__Task item__: Look below for the line containing "Tyrosine 44 (gray)" and the line containing "## Step 2: Position 13"; repeat exactly those two lines and all lines between them, and nothing else.

━━━━━ Input for this task

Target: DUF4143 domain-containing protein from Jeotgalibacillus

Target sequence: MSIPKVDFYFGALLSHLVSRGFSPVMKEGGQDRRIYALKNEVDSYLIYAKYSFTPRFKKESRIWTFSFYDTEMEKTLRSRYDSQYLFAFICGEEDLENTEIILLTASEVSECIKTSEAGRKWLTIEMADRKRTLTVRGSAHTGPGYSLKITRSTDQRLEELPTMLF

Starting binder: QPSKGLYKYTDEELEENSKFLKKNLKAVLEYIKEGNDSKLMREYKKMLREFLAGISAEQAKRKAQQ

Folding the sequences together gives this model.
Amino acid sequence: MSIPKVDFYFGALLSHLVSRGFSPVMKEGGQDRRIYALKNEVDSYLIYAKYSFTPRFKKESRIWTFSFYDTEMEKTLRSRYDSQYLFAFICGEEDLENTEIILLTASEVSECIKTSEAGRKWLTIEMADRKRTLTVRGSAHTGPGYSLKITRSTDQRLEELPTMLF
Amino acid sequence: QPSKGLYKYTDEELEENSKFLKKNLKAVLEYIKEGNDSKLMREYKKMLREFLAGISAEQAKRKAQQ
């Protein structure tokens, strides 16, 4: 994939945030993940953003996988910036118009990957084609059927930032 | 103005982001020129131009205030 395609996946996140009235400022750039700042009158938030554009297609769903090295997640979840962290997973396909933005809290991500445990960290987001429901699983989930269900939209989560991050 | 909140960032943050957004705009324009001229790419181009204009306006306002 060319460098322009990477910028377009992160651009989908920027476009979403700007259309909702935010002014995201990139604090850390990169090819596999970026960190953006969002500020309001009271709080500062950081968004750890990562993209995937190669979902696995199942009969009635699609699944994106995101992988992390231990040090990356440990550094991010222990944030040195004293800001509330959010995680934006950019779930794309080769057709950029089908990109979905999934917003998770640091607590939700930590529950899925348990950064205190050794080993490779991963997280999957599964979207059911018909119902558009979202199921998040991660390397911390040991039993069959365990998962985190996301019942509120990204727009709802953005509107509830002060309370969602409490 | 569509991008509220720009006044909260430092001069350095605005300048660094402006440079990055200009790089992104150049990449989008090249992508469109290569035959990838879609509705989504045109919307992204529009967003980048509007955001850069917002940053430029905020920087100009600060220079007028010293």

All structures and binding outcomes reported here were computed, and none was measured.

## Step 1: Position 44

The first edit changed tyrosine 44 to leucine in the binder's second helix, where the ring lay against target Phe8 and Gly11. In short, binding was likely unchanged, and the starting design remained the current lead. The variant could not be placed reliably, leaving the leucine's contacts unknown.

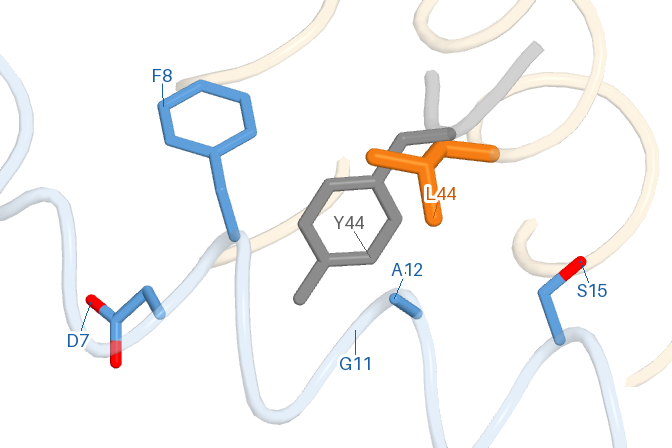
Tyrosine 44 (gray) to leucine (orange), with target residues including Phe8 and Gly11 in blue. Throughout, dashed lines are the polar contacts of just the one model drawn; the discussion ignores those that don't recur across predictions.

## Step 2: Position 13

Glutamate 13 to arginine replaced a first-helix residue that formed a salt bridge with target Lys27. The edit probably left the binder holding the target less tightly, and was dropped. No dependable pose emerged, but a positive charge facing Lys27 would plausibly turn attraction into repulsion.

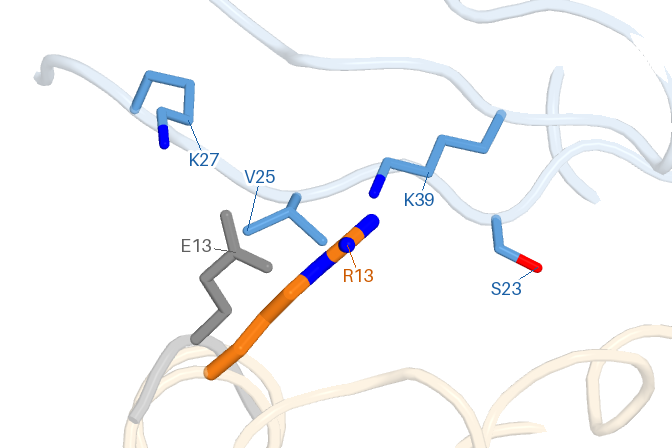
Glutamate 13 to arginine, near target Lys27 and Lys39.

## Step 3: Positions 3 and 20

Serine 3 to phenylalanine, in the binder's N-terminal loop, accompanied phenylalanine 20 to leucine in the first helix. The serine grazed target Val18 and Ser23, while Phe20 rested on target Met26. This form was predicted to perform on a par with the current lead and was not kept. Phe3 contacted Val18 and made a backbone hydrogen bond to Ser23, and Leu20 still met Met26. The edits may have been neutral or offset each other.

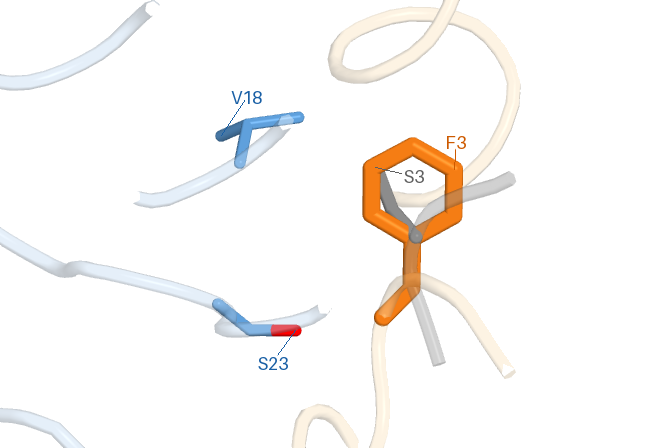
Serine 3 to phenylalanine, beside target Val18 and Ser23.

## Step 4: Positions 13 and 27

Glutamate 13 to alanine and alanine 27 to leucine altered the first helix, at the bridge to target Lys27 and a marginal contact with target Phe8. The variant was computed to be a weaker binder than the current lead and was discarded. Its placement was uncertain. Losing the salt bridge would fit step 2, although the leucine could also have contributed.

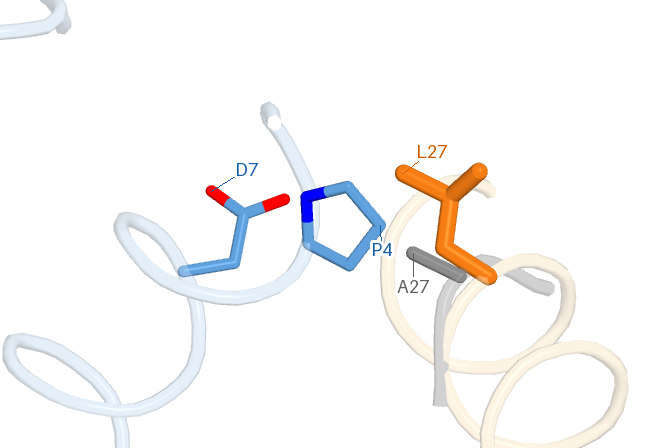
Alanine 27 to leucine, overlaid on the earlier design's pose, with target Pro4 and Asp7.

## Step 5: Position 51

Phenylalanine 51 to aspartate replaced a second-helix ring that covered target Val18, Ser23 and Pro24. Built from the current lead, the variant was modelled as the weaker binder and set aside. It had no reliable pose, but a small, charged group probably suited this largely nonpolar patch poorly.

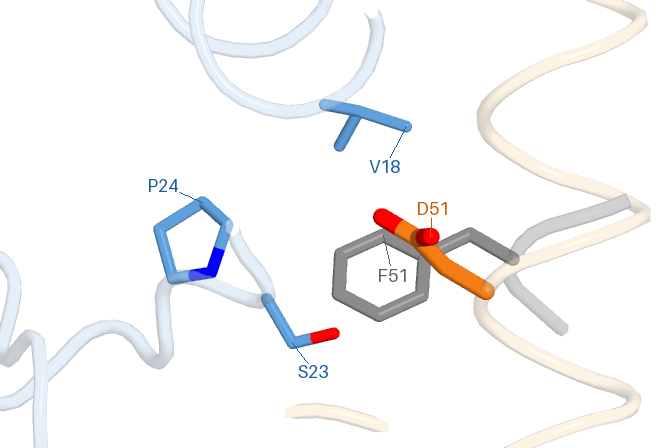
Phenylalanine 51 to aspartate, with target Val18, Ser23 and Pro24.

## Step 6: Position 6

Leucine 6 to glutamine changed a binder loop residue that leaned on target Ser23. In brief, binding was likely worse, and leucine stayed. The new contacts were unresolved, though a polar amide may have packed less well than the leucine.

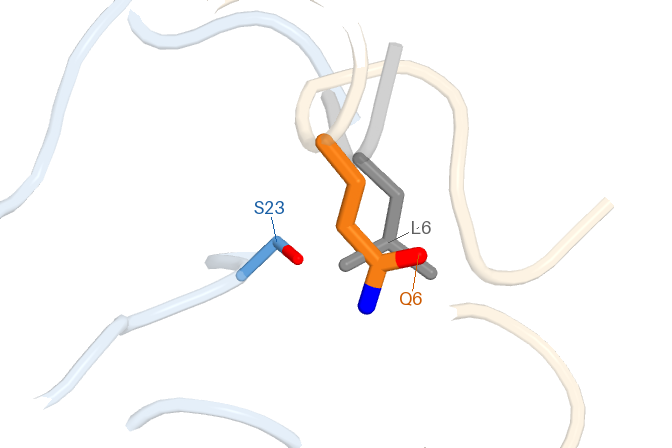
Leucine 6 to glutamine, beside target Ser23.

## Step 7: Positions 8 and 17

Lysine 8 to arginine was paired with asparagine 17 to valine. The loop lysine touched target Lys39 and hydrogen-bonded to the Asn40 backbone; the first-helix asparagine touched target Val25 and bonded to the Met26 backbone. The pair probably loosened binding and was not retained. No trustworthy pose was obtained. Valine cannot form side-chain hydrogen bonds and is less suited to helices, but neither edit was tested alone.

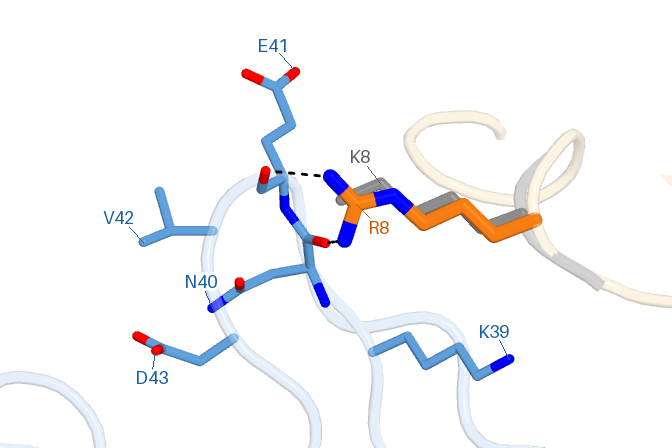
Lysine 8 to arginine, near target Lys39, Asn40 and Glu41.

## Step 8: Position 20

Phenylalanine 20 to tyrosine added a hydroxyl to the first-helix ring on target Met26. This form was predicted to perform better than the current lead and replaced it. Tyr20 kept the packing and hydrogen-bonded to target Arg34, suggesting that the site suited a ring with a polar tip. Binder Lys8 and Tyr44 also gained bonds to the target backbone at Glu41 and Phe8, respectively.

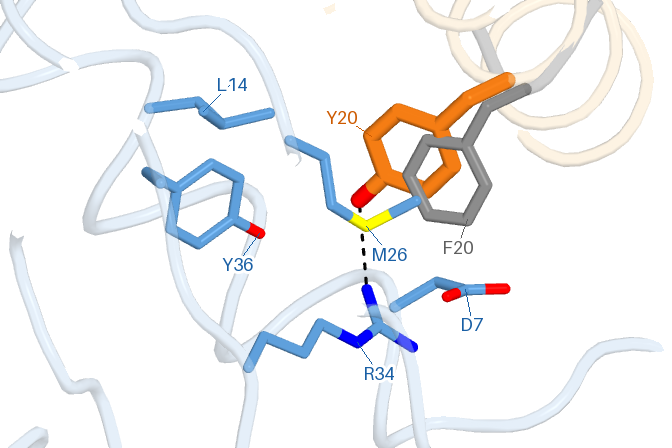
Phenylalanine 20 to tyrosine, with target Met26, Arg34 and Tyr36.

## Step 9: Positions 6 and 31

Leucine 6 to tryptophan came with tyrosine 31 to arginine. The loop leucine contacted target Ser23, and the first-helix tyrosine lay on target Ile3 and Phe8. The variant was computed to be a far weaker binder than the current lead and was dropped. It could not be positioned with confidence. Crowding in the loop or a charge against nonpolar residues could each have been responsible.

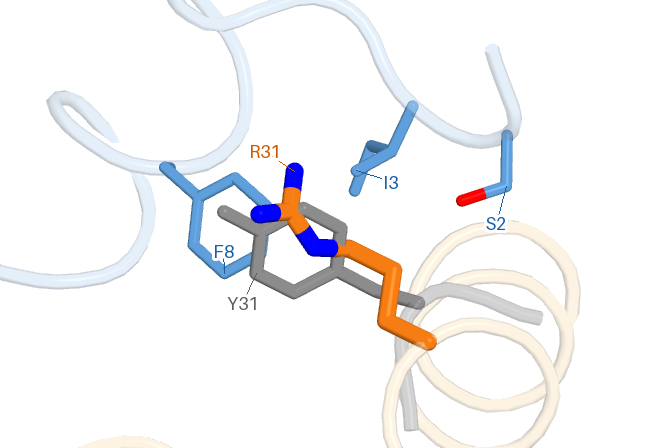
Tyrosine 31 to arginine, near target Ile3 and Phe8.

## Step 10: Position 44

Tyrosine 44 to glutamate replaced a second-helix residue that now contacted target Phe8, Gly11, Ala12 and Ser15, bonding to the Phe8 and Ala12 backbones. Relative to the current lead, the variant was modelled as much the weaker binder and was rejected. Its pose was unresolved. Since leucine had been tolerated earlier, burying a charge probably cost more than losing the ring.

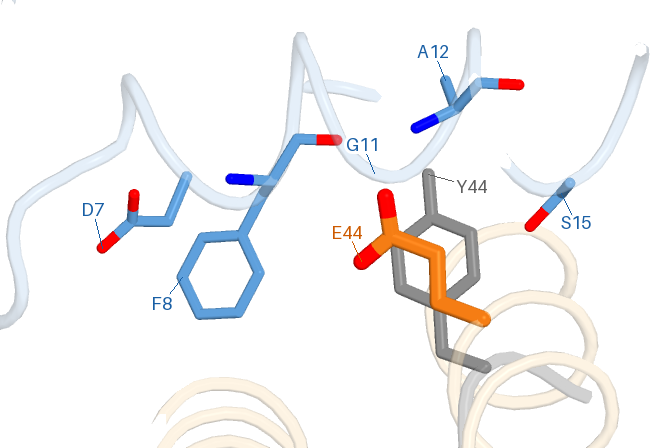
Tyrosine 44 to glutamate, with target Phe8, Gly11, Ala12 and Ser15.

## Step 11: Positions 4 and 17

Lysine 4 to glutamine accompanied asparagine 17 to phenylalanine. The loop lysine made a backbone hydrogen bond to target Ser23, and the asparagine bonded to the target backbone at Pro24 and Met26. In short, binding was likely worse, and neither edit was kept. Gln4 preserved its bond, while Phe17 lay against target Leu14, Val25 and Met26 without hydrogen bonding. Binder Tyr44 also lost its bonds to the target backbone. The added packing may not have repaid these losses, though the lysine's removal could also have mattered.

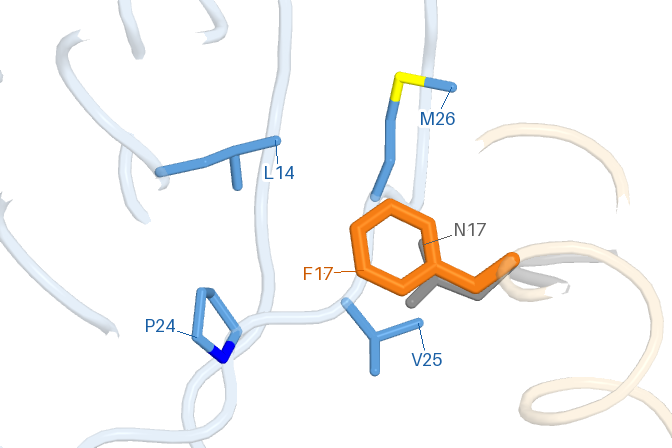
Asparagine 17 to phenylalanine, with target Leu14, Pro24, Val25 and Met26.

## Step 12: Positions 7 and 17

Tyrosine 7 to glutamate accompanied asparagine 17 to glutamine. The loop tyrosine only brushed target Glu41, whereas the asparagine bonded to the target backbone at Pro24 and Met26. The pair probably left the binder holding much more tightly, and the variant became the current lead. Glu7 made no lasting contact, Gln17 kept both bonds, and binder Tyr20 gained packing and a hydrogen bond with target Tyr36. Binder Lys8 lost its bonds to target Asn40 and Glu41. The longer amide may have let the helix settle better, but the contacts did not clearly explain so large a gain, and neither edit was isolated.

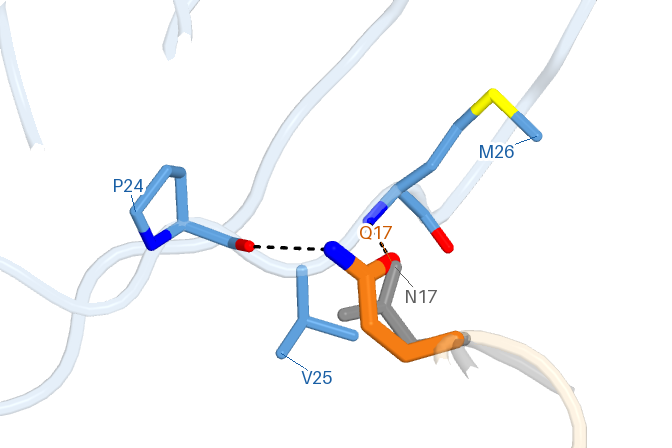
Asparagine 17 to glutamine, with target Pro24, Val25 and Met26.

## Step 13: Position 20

━━━━━━━━━━

__Task output__:
Tyrosine 44 (gray) to leucine (orange), with target residues including Phe8 and Gly11 in blue. Throughout, dashed lines are the polar contacts of just the one model drawn; the discussion ignores those that don't recur across predictions.

## Step 2: Position 13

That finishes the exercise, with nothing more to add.